Football ground in Dundee, Scotland

East Dock Street, also known as the Harp Athletic Grounds, was a football ground in Dundee, Scotland. It was the home ground of Dundee Harp, and was used by Dundee Wanderers at the start of the 1894–95 season.

==History==
The ground was home to Dundee Harp between 1884 and 1894, and the venue of their 35–0 win over Aberdeen Rovers on 12 September 1885 in the first round of the Scottish Cup.
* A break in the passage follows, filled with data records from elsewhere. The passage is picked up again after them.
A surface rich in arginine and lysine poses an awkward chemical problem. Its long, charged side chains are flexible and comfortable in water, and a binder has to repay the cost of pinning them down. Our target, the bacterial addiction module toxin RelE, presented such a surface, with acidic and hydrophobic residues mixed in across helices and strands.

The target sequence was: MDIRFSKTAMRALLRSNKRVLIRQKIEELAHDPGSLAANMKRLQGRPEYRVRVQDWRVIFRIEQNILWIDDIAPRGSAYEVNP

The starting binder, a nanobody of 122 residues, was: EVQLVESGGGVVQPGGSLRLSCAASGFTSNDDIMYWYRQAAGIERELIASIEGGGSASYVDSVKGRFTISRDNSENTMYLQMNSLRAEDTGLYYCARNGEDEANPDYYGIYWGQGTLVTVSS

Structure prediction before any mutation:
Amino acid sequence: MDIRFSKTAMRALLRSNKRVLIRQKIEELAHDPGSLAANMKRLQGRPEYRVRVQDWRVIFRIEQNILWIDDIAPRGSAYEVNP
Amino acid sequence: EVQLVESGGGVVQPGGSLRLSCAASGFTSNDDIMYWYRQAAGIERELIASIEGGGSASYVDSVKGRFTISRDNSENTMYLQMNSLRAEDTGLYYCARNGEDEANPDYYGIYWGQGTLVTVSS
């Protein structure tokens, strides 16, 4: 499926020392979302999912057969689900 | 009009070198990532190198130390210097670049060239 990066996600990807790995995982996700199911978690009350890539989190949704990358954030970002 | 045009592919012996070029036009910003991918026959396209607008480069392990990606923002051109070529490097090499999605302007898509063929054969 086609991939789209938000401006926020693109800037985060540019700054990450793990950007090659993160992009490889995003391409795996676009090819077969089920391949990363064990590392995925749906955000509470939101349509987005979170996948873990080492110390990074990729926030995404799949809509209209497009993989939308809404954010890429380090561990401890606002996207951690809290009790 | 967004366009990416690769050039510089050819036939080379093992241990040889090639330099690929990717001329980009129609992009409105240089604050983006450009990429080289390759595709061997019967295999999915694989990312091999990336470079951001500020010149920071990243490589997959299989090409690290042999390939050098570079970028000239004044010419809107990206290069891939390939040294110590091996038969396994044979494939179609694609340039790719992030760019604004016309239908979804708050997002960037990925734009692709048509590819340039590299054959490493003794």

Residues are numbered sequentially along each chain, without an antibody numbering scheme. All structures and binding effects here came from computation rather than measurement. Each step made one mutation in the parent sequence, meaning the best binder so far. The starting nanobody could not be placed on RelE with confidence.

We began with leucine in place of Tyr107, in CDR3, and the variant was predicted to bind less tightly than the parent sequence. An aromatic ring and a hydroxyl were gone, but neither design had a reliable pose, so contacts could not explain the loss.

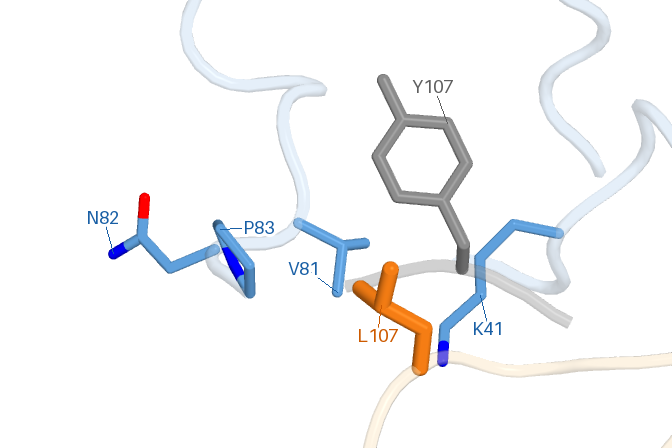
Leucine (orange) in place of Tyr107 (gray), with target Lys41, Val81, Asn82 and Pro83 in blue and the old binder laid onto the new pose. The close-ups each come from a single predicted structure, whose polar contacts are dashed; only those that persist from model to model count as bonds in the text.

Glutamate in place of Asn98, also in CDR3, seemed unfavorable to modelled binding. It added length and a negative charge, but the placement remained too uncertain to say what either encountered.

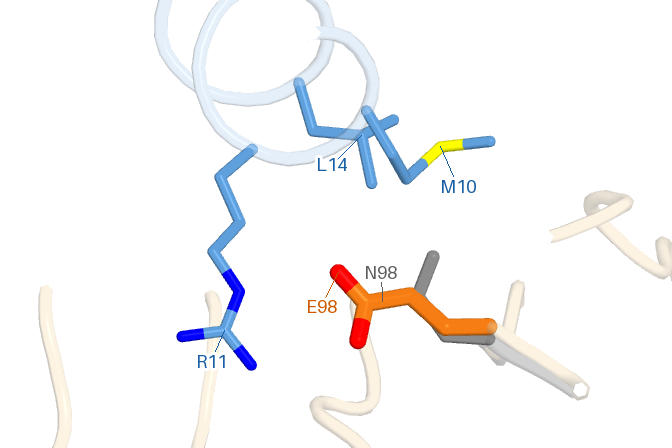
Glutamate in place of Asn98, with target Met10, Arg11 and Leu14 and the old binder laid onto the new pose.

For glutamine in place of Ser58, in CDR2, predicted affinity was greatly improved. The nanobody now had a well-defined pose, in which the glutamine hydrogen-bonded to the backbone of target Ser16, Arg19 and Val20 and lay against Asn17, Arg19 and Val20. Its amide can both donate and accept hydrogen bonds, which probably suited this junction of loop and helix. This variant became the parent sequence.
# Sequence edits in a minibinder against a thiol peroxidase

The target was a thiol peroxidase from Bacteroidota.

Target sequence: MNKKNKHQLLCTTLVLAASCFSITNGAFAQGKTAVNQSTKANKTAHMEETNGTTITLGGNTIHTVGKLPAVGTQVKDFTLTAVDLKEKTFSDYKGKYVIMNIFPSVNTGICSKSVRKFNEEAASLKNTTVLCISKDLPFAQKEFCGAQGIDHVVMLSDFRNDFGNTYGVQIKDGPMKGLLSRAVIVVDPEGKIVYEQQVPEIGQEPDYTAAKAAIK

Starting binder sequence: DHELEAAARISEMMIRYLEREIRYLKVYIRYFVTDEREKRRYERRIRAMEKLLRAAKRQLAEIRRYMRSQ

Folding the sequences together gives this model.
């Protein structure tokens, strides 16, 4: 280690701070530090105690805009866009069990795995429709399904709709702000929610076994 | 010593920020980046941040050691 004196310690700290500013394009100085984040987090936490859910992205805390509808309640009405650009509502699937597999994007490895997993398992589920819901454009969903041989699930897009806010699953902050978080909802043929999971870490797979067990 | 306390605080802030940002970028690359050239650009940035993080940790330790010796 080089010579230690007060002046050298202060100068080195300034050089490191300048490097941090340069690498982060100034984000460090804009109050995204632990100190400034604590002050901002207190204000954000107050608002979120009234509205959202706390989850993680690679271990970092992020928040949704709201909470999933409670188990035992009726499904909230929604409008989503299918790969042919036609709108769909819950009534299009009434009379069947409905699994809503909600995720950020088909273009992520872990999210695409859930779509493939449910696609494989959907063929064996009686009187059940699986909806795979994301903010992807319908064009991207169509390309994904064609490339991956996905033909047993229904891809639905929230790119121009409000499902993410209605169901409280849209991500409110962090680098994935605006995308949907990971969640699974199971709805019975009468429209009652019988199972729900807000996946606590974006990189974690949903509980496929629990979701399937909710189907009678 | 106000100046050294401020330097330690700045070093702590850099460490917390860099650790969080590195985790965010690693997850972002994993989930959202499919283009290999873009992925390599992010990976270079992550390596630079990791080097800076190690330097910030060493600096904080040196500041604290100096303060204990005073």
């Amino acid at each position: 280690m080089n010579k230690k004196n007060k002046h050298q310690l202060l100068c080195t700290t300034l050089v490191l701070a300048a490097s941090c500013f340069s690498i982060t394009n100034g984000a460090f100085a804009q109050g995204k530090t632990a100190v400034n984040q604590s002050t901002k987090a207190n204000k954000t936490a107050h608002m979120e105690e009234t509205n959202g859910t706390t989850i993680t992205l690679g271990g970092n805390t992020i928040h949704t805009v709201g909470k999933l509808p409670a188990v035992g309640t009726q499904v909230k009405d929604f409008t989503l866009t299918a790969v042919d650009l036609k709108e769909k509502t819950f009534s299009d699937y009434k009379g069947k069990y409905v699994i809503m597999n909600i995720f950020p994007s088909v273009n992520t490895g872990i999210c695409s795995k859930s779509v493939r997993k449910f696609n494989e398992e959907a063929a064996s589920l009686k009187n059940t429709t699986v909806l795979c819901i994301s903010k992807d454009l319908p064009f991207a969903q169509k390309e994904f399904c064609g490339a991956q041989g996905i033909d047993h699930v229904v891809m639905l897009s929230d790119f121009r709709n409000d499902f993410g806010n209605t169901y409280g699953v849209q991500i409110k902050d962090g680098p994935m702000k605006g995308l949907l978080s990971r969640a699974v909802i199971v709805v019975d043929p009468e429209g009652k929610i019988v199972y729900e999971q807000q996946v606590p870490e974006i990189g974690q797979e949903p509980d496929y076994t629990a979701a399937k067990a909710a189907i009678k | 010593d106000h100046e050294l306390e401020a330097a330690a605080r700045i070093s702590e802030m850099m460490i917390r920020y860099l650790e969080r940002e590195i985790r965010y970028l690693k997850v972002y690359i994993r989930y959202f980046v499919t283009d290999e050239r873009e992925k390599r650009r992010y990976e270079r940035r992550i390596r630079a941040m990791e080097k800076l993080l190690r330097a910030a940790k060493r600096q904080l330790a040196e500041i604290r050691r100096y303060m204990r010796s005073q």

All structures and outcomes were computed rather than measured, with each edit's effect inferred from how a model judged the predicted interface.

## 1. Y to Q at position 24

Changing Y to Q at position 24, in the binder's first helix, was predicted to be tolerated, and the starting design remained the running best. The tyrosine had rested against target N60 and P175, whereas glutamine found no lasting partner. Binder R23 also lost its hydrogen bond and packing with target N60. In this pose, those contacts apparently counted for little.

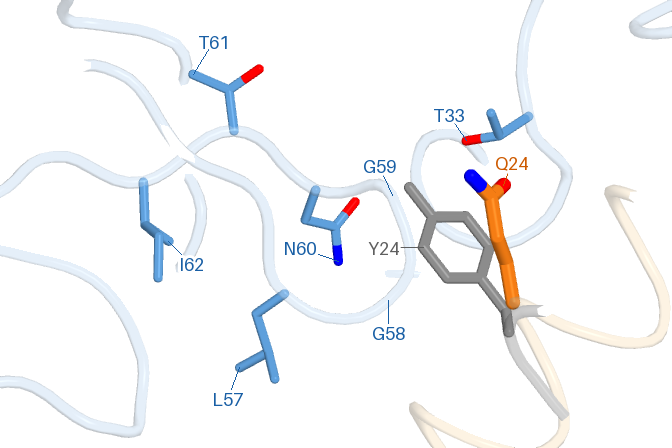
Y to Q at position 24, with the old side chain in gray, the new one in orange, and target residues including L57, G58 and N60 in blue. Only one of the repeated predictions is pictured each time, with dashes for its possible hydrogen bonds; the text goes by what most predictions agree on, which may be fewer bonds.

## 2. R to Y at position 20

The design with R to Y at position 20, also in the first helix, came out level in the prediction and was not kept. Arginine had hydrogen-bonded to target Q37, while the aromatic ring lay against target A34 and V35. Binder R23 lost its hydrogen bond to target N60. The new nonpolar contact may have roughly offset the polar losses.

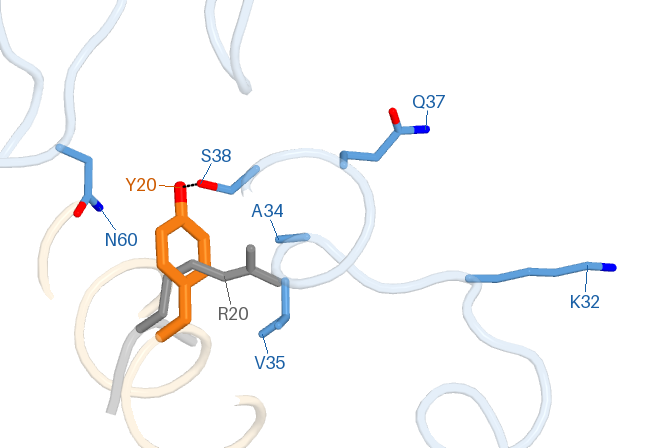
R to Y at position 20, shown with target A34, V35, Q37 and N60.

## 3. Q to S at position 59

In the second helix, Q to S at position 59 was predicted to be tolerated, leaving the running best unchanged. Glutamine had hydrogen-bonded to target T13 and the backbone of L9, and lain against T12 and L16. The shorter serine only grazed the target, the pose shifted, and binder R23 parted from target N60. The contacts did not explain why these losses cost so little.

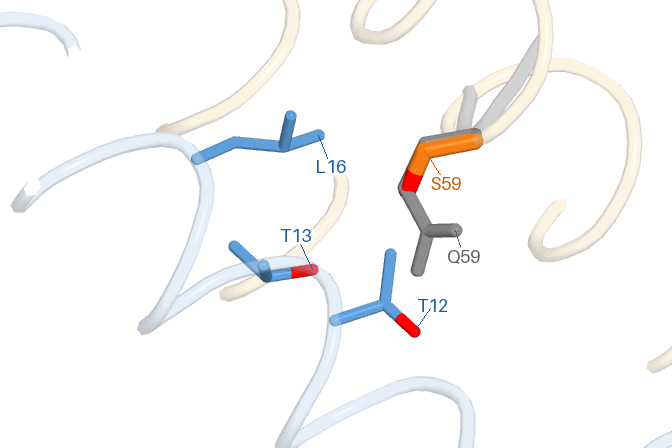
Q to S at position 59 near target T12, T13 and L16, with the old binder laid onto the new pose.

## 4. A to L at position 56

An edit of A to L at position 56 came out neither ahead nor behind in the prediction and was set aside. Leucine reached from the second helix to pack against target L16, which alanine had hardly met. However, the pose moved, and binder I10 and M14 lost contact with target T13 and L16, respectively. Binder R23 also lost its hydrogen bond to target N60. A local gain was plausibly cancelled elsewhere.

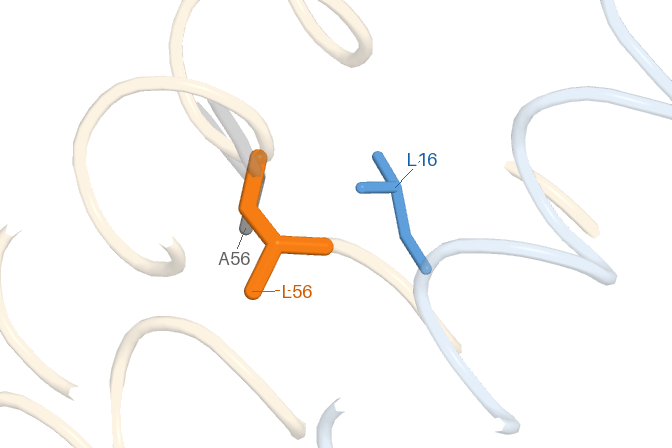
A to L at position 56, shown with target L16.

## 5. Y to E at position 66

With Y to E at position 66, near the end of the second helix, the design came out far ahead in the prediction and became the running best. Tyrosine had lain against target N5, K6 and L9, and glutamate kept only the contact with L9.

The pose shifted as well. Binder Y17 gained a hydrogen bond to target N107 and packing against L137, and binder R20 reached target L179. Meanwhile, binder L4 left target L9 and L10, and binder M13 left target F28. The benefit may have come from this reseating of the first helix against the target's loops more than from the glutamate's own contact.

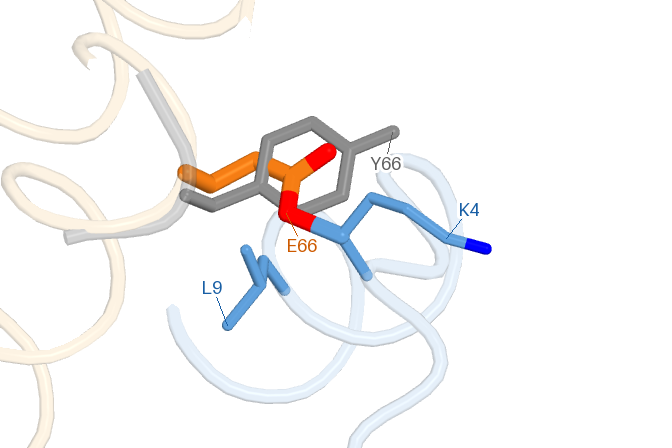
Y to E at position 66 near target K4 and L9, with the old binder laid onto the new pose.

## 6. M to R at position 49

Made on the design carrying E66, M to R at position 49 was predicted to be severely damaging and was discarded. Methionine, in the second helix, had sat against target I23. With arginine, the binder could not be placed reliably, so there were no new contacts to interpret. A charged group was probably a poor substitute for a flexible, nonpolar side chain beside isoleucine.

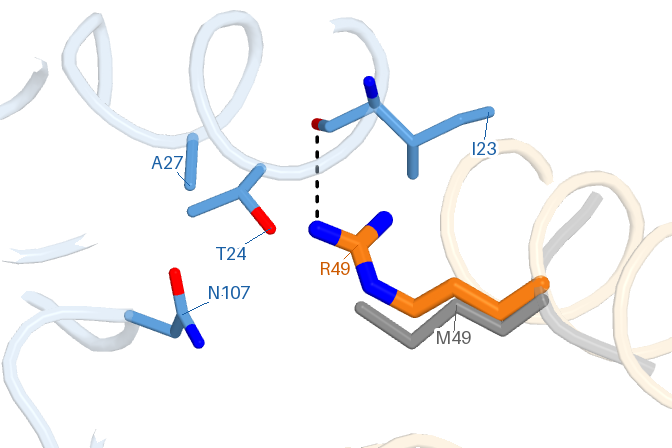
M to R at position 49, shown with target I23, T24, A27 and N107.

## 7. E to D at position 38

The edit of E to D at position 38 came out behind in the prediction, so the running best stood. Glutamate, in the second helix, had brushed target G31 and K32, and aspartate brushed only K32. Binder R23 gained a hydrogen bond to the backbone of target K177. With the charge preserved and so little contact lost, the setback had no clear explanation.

It was used to host the final of the Forfarshire Cup in 1887, 1889, 1890, 1891 and 1896, with the 5,000 spectators at the 1887 final possibly being the ground's record attendance.

When the newly formed Dundee Wanderers were elected to Division Two of the Scottish Football League in 1894, they began the 1894–95 season playing their home matches at East Dock Street rather than their Clepington Park ground. The first match was a 2–2 draw with Motherwell on 25 August 1894, and following matches against Port Glasgow Athletic on 15 September (a 9–0 win) and Airdrieonians on 20 October (a 2–1 defeat), Wanderers' final league match at the ground was on 10 November, a 6–0 defeat to Hibernian. The club then moved back to Clepington Park for the remainder of the season. The site is now part of an industrial estate.